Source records
- Opening Delimiter -

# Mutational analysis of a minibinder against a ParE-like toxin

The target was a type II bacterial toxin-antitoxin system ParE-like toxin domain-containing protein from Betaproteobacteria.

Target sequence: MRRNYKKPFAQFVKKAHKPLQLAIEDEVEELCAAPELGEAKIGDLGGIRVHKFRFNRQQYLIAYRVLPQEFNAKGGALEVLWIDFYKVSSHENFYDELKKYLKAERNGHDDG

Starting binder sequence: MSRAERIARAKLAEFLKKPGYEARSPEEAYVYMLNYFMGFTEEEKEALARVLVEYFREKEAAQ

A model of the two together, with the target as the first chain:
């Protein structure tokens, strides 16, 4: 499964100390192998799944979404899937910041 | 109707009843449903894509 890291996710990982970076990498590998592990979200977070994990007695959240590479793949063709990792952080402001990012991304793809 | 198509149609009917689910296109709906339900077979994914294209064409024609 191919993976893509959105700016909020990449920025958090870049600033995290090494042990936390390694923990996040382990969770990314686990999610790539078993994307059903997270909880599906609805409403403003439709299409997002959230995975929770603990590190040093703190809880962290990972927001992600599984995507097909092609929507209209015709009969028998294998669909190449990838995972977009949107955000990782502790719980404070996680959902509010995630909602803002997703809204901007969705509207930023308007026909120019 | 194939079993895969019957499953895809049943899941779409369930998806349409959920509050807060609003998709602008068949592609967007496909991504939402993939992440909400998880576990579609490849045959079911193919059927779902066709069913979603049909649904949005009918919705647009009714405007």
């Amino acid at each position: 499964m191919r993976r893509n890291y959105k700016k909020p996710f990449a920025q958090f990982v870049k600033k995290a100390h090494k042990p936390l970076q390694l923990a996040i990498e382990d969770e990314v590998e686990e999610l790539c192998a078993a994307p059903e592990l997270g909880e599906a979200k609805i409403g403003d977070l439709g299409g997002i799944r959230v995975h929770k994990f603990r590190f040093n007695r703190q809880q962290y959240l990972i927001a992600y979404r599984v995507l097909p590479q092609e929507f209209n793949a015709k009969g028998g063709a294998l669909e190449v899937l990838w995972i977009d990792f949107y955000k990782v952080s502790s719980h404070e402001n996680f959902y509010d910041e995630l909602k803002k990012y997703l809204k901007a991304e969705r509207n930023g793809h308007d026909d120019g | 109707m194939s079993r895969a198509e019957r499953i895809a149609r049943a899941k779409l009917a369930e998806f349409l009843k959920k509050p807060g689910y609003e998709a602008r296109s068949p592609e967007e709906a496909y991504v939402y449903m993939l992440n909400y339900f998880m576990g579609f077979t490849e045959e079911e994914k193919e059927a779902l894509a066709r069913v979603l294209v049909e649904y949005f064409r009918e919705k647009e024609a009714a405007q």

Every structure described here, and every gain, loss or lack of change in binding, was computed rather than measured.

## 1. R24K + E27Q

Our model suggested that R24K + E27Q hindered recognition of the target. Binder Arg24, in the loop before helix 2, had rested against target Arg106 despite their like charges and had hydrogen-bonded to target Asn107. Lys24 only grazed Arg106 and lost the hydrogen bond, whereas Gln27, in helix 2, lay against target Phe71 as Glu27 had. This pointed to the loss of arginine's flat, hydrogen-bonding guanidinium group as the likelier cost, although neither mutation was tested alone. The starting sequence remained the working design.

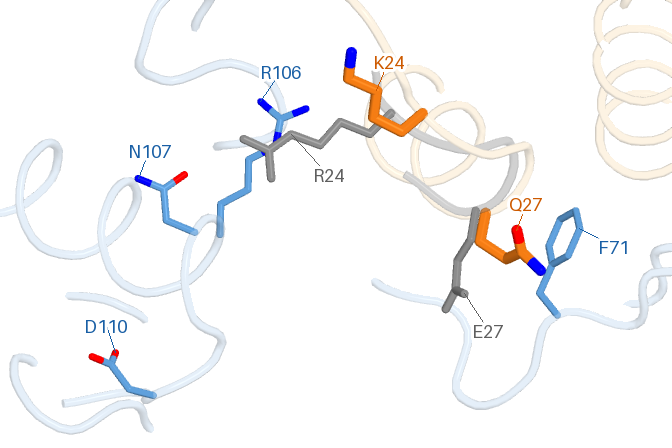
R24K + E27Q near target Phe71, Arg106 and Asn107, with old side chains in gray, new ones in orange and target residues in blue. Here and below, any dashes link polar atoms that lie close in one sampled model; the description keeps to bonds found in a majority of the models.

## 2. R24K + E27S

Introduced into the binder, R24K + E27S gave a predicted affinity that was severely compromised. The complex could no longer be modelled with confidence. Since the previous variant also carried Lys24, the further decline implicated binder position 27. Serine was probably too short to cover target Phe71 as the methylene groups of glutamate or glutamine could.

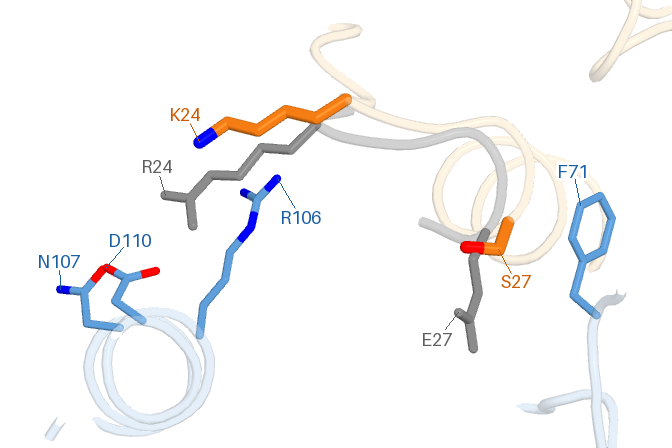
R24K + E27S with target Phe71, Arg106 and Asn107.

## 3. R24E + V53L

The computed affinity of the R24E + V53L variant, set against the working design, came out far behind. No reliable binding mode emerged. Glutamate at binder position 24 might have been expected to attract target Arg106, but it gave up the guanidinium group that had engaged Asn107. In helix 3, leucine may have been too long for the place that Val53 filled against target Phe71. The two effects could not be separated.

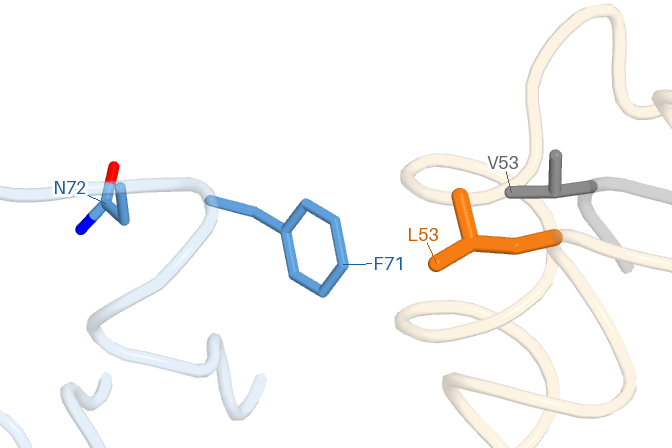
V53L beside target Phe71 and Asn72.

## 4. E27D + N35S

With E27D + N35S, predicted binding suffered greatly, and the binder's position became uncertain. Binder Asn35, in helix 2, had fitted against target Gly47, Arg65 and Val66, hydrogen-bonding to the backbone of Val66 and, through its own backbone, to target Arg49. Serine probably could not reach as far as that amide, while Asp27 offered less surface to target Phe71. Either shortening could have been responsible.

- Closing Delimiter -

About this exercise – Beginning at the opening line of the data, transcribe each line exactly until you reach the line with "structure tokens, strides", which you also include, and go no further.

The answer –
# Mutational analysis of a minibinder against a ParE-like toxin

The target was a type II bacterial toxin-antitoxin system ParE-like toxin domain-containing protein from Betaproteobacteria.

Target sequence: MRRNYKKPFAQFVKKAHKPLQLAIEDEVEELCAAPELGEAKIGDLGGIRVHKFRFNRQQYLIAYRVLPQEFNAKGGALEVLWIDFYKVSSHENFYDELKKYLKAERNGHDDG

Starting binder sequence: MSRAERIARAKLAEFLKKPGYEARSPEEAYVYMLNYFMGFTEEEKEALARVLVEYFREKEAAQ

A model of the two together, with the target as the first chain:
């Protein structure tokens, strides 16, 4: 499964100390192998799944979404899937910041 | 109707009843449903894509 890291996710990982970076990498590998592990979200977070994990007695959240590479793949063709990792952080402001990012991304793809 | 198509149609009917689910296109709906339900077979994914294209064409024609 191919993976893509959105700016909020990449920025958090870049600033995290090494042990936390390694923990996040382990969770990314686990999610790539078993994307059903997270909880599906609805409403403003439709299409997002959230995975929770603990590190040093703190809880962290990972927001992600599984995507097909092609929507209209015709009969028998294998669909190449990838995972977009949107955000990782502790719980404070996680959902509010995630909602803002997703809204901007969705509207930023308007026909120019 | 194939079993895969019957499953895809049943899941779409369930998806349409959920509050807060609003998709602008068949592609967007496909991504939402993939992440909400998880576990579609490849045959079911193919059927779902066709069913979603049909649904949005009918919705647009009714405007």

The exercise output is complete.